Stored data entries
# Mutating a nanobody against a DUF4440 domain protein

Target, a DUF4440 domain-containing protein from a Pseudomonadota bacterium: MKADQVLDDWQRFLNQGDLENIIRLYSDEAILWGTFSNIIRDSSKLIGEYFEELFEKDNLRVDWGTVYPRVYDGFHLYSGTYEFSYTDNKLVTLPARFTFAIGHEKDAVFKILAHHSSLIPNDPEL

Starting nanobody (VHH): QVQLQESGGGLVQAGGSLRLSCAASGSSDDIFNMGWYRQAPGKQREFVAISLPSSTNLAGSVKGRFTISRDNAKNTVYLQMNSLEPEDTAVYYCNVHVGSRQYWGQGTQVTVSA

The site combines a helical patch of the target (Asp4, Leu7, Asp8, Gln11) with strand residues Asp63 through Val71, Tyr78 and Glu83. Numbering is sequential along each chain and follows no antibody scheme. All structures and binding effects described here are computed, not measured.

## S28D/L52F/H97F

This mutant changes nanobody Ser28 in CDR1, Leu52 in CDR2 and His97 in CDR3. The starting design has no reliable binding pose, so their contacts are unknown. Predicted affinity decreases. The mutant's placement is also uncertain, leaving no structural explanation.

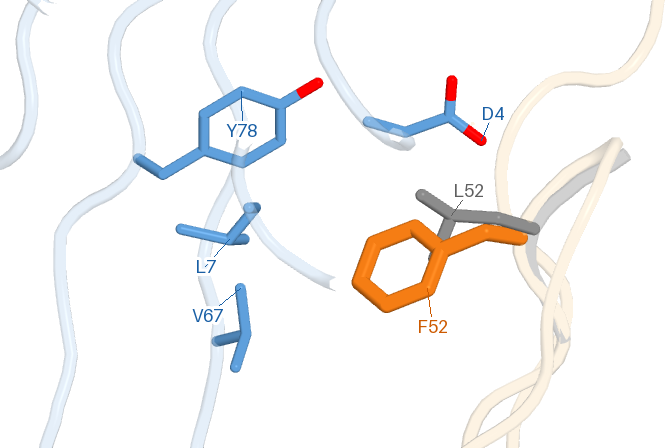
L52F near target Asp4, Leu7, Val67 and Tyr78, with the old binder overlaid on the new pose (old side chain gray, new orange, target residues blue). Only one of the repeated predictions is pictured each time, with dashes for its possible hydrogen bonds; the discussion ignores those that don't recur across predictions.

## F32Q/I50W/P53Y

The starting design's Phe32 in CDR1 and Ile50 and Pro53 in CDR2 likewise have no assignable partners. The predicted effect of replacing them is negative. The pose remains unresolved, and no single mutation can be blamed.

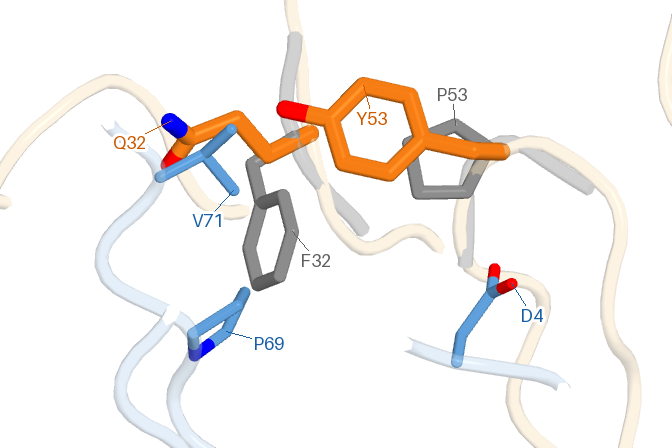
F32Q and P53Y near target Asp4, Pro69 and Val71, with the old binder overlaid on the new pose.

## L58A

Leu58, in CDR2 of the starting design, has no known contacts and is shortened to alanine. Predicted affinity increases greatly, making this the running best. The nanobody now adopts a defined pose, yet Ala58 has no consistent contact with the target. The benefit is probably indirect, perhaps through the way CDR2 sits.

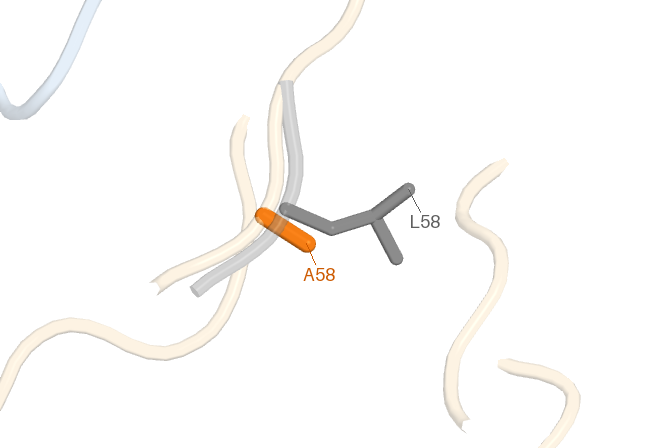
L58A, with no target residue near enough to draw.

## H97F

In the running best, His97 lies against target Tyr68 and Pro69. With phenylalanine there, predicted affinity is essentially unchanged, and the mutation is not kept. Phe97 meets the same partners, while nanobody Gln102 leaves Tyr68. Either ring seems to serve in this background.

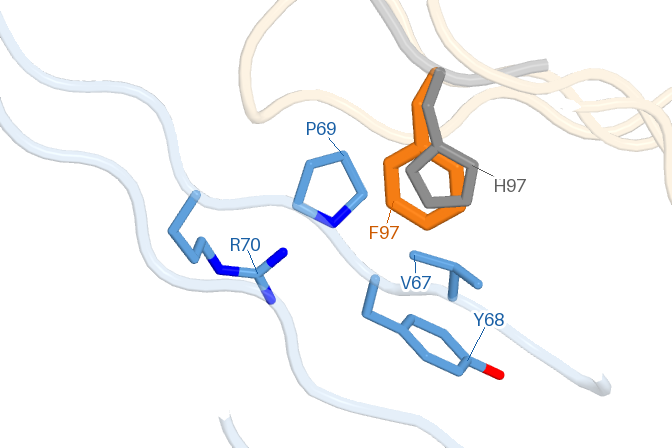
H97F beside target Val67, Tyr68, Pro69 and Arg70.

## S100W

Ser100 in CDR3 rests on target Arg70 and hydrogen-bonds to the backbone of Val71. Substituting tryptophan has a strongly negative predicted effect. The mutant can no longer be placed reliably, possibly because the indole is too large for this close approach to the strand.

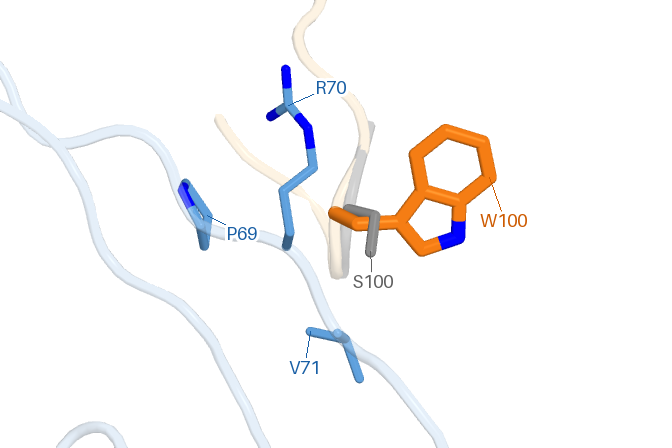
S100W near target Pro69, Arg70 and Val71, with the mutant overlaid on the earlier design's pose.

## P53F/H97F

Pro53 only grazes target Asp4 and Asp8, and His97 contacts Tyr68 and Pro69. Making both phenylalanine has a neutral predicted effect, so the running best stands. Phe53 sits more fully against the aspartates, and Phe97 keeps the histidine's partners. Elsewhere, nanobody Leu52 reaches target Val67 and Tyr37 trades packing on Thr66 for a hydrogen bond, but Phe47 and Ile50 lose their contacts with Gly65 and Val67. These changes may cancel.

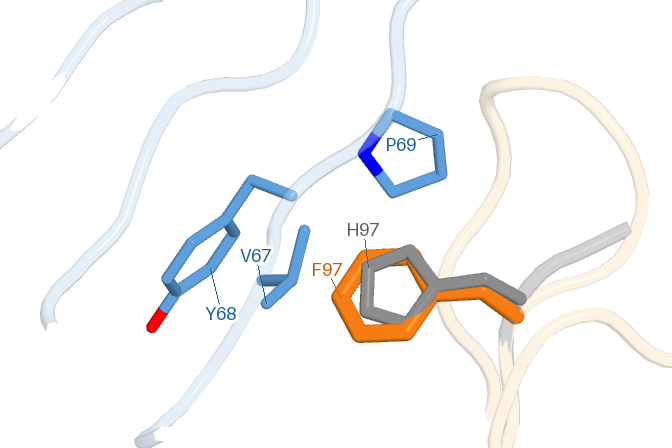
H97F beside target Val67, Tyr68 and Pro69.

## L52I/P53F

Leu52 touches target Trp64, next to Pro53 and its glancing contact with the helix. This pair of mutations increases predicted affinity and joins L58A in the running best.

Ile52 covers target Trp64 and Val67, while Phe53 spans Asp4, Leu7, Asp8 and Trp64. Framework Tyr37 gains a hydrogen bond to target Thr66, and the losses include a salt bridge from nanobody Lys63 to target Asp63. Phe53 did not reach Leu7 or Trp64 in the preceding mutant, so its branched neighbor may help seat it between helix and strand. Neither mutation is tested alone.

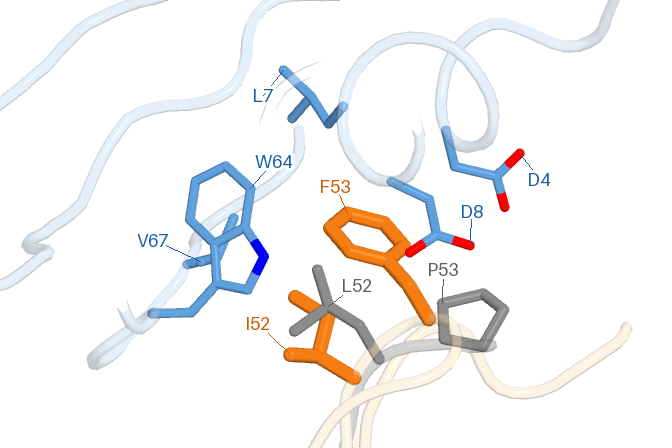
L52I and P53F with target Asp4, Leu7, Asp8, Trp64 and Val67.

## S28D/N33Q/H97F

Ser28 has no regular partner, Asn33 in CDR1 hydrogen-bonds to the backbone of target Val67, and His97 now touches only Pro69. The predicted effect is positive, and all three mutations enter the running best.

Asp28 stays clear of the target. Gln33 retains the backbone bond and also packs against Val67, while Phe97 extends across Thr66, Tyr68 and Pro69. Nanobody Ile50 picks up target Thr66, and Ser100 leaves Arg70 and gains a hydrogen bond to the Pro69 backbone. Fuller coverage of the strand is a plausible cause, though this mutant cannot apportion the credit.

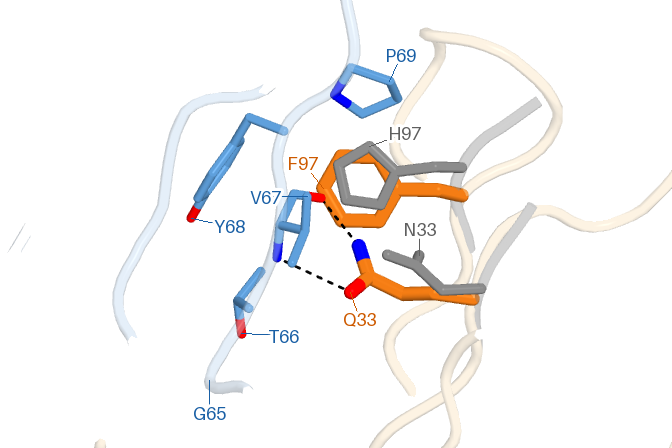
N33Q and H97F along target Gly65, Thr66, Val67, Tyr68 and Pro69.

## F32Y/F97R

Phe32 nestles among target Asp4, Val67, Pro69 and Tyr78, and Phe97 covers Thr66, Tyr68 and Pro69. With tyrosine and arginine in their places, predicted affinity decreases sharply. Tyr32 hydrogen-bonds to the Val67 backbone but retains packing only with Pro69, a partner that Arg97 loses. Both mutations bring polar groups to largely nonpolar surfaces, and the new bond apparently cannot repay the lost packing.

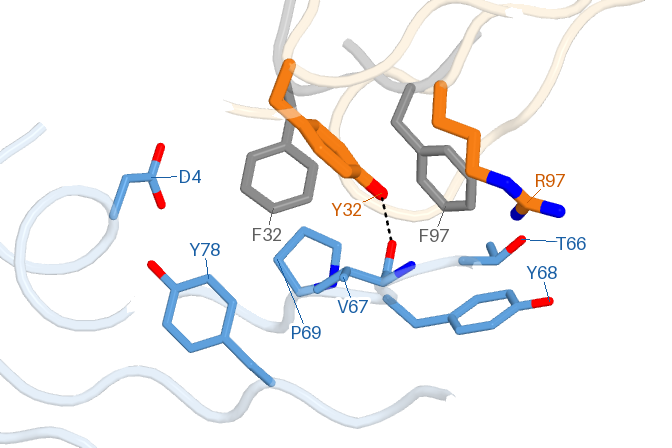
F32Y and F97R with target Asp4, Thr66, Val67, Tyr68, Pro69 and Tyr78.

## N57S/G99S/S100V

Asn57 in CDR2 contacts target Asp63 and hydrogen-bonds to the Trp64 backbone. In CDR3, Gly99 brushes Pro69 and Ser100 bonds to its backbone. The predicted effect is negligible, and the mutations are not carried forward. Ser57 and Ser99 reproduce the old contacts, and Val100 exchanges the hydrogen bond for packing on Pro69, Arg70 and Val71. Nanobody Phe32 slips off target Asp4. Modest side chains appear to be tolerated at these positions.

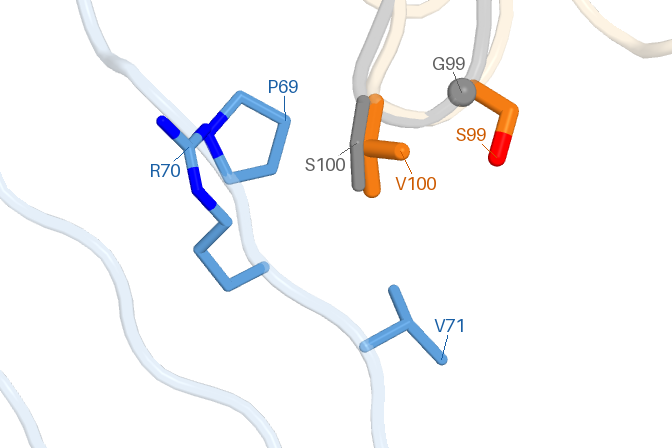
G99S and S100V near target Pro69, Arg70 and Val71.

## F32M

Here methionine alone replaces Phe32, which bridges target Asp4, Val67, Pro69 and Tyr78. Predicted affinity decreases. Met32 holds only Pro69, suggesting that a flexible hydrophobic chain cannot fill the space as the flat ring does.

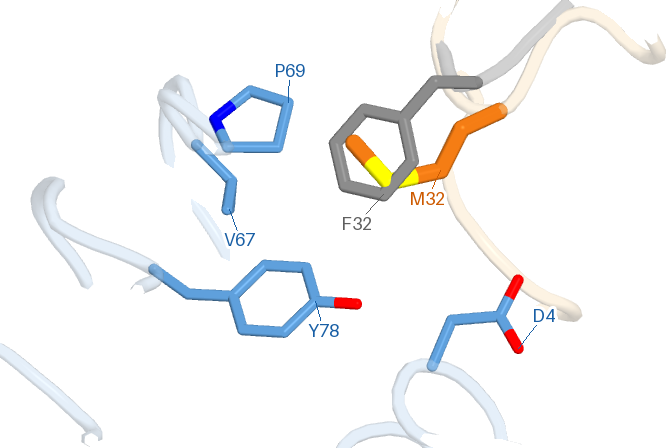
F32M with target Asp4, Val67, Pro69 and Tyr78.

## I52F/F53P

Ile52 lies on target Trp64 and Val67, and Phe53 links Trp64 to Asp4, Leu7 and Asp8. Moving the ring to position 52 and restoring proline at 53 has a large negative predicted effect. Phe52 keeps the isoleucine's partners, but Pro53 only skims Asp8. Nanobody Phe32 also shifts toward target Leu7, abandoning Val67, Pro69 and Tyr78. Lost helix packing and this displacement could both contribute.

WORK TO BE COMPLETED
Leave the pictures out, and transcribe exactly the lines above starting at the one that contains "S100W near target" and ending at the one that contains "Ser28 has no".

TASK OUTPUT
S100W near target Pro69, Arg70 and Val71, with the mutant overlaid on the earlier design's pose.

## P53F/H97F

Pro53 only grazes target Asp4 and Asp8, and His97 contacts Tyr68 and Pro69. Making both phenylalanine has a neutral predicted effect, so the running best stands. Phe53 sits more fully against the aspartates, and Phe97 keeps the histidine's partners. Elsewhere, nanobody Leu52 reaches target Val67 and Tyr37 trades packing on Thr66 for a hydrogen bond, but Phe47 and Ile50 lose their contacts with Gly65 and Val67. These changes may cancel.

H97F beside target Val67, Tyr68 and Pro69.

## L52I/P53F

Leu52 touches target Trp64, next to Pro53 and its glancing contact with the helix. This pair of mutations increases predicted affinity and joins L58A in the running best.

Ile52 covers target Trp64 and Val67, while Phe53 spans Asp4, Leu7, Asp8 and Trp64. Framework Tyr37 gains a hydrogen bond to target Thr66, and the losses include a salt bridge from nanobody Lys63 to target Asp63. Phe53 did not reach Leu7 or Trp64 in the preceding mutant, so its branched neighbor may help seat it between helix and strand. Neither mutation is tested alone.

L52I and P53F with target Asp4, Leu7, Asp8, Trp64 and Val67.

## S28D/N33Q/H97F

Ser28 has no regular partner, Asn33 in CDR1 hydrogen-bonds to the backbone of target Val67, and His97 now touches only Pro69. The predicted effect is positive, and all three mutations enter the running best.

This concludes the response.